Showing all 5 results

  • Crulic – The Path to Beyond

    Anca Damian • Poland, Romania • 2011 • 73′

    This animated documentary tells the real story of Claudiu Crulic, a 33-year-old Romanian who was arrested in Poland for an alleged theft and was sent to prison although it was later proved that he wasn’t even in Warsaw at the time of the theft. Abandoned by everyone, Crulic died following an extreme hunger strike, the prison doctor failing to acknowledge the severity of his medical condition

  • Happily Ever After

    Tatjana Bozic • Croatia, Netherlands • 2014 • 83′

    When filmmaker Tatjana Božić has for the umpteenth time found the love of her life and again things threaten to go terribly wrong, she decides to visit five exes in Moscow, Hamburg, London and Zagreb to find an answer to the question why all her love affairs always end on the rocks. With a good dose of selfmockery, but also with deeply felt passion, she unravels her past relationships and she confronts her exes and herself with the complexities of contemporary loving.

  • Song From The Forest

    Michael Obert • Germany • 2013 • 96′

    As a young man, American Louis Sarno heard a song on the radio that gripped his imagination. He followed the mysterious sounds all the way to the Central African rainforest and found their source with the Bayaka Pygmies. He never left. Today, twenty-five years later, Louis is a fully accepted member of the Bayaka society and has a 13-year-old son, Samedi. And now he comes back to New York with his son to show him the metropolis, a different kind of jungle…

  • Story of Fatat

    Ibrahim Harb • Lebanon • 2016 • 23′

    Fatat spends her days and nights caring for her bed-confined husband. Then he dies, and she must struggle for her and her son’s survival. After living for a while in extreme poverty and deprived of any help from her family, she decides to leave Lebanon for Europe. The story of Fatat is just as much the story of the terrible war, which takes place exclusively offscreen. Thus the extreme narrow shots in which we see Fatat after her husband’s death serve not only as a means to express her suffocating despair, they also draw attention to the horrors of war happening around her, which we can not see but only hear. As the shots get wider, we see the protagonist and her son embarking on a boat with the destination Europe, in a last attempt to escape a disastruous situation and find happiness against all odds.

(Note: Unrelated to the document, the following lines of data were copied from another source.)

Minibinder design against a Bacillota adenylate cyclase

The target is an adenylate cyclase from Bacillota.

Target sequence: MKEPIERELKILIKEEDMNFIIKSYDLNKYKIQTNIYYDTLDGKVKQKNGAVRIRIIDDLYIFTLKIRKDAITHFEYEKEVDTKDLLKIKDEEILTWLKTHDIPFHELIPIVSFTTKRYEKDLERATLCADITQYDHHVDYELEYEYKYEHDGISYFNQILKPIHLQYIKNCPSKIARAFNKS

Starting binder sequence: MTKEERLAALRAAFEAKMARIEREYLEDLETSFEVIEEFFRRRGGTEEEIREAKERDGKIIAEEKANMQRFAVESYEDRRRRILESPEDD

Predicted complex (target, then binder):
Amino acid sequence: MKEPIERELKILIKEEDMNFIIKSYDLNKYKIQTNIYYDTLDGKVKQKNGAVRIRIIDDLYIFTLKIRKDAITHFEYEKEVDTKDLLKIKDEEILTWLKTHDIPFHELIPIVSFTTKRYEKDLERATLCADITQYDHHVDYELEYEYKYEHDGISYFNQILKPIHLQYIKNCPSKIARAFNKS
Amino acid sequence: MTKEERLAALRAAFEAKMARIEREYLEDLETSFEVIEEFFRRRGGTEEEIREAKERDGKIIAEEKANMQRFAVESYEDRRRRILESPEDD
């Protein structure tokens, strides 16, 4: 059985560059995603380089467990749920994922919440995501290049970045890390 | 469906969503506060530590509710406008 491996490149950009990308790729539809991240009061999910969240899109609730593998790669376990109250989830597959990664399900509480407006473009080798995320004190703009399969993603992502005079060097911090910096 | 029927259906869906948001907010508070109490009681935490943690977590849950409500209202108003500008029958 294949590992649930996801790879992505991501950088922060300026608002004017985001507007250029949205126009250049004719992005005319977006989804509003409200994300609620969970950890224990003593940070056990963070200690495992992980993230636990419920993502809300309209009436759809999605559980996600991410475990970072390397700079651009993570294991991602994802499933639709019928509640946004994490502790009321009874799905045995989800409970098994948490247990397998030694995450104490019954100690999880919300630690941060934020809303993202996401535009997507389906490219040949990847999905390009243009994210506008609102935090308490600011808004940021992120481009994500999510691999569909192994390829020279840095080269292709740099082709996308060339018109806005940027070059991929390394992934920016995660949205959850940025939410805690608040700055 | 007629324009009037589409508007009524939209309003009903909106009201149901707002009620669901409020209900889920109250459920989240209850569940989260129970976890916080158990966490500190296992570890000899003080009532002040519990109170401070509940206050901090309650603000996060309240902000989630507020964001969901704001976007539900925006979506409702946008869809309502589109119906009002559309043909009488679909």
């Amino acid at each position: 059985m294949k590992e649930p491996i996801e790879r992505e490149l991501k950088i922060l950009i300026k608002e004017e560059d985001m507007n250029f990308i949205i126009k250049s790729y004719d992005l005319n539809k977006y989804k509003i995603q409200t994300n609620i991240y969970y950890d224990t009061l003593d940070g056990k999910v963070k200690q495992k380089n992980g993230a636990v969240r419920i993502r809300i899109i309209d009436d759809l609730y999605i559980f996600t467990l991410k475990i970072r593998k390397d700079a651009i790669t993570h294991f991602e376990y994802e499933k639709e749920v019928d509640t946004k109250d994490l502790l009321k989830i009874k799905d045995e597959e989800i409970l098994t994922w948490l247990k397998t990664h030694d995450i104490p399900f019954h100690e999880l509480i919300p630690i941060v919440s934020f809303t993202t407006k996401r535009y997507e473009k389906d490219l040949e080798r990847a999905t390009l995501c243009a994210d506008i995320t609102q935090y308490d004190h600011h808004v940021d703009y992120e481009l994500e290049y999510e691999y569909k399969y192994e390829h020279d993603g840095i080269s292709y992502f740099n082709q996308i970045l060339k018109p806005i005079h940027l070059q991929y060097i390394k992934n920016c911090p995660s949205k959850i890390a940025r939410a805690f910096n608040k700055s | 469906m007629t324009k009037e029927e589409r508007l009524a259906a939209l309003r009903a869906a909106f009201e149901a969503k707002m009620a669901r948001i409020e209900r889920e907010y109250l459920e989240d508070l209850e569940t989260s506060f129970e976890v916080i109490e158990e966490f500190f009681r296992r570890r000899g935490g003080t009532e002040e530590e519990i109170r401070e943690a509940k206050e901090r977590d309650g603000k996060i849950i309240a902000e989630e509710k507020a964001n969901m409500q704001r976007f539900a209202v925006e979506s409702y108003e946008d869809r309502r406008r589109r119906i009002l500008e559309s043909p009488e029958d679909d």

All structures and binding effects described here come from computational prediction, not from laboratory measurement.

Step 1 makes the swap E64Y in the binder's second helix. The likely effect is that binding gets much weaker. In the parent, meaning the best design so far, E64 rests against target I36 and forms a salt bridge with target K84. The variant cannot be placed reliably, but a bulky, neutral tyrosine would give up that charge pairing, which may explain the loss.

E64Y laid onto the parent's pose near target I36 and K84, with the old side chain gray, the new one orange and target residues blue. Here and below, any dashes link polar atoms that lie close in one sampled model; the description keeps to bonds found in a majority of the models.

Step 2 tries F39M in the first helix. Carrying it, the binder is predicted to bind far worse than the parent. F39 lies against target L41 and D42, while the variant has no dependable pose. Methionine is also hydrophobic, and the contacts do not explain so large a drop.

  • Transalpina – The Road of Kings

    Dumitru Budrala • Romania • 2017 • 41′

    With its breathtaking beauty, Transalpina is more than a spectacular roadway serpentining across the mountain. The age of the road connecting Transylvania with Walachia is counted in thousands of years. Throughout history, people have forgotten it more than once, but for the shepherds who have never stopped walking it with their flocks despite the borders set by transient authorities. The film invites the viewer to a multilayered journey: along a unique road associated with the names of three kings, on mysterious underground paths once walked by the Dacian’s god Zamolxis, and up to the sky, where things that happened in the times of the mythical giants gave mountain peaks and valleys the names they still carry today. The author morphs his life-time fascination with the hidden stories of the streams, glacial lakes, alpine crests, vales and mysterious caves into an exquisite piece of filmmaking, stepping beyond dates and facts to reveal the very spirit of the place.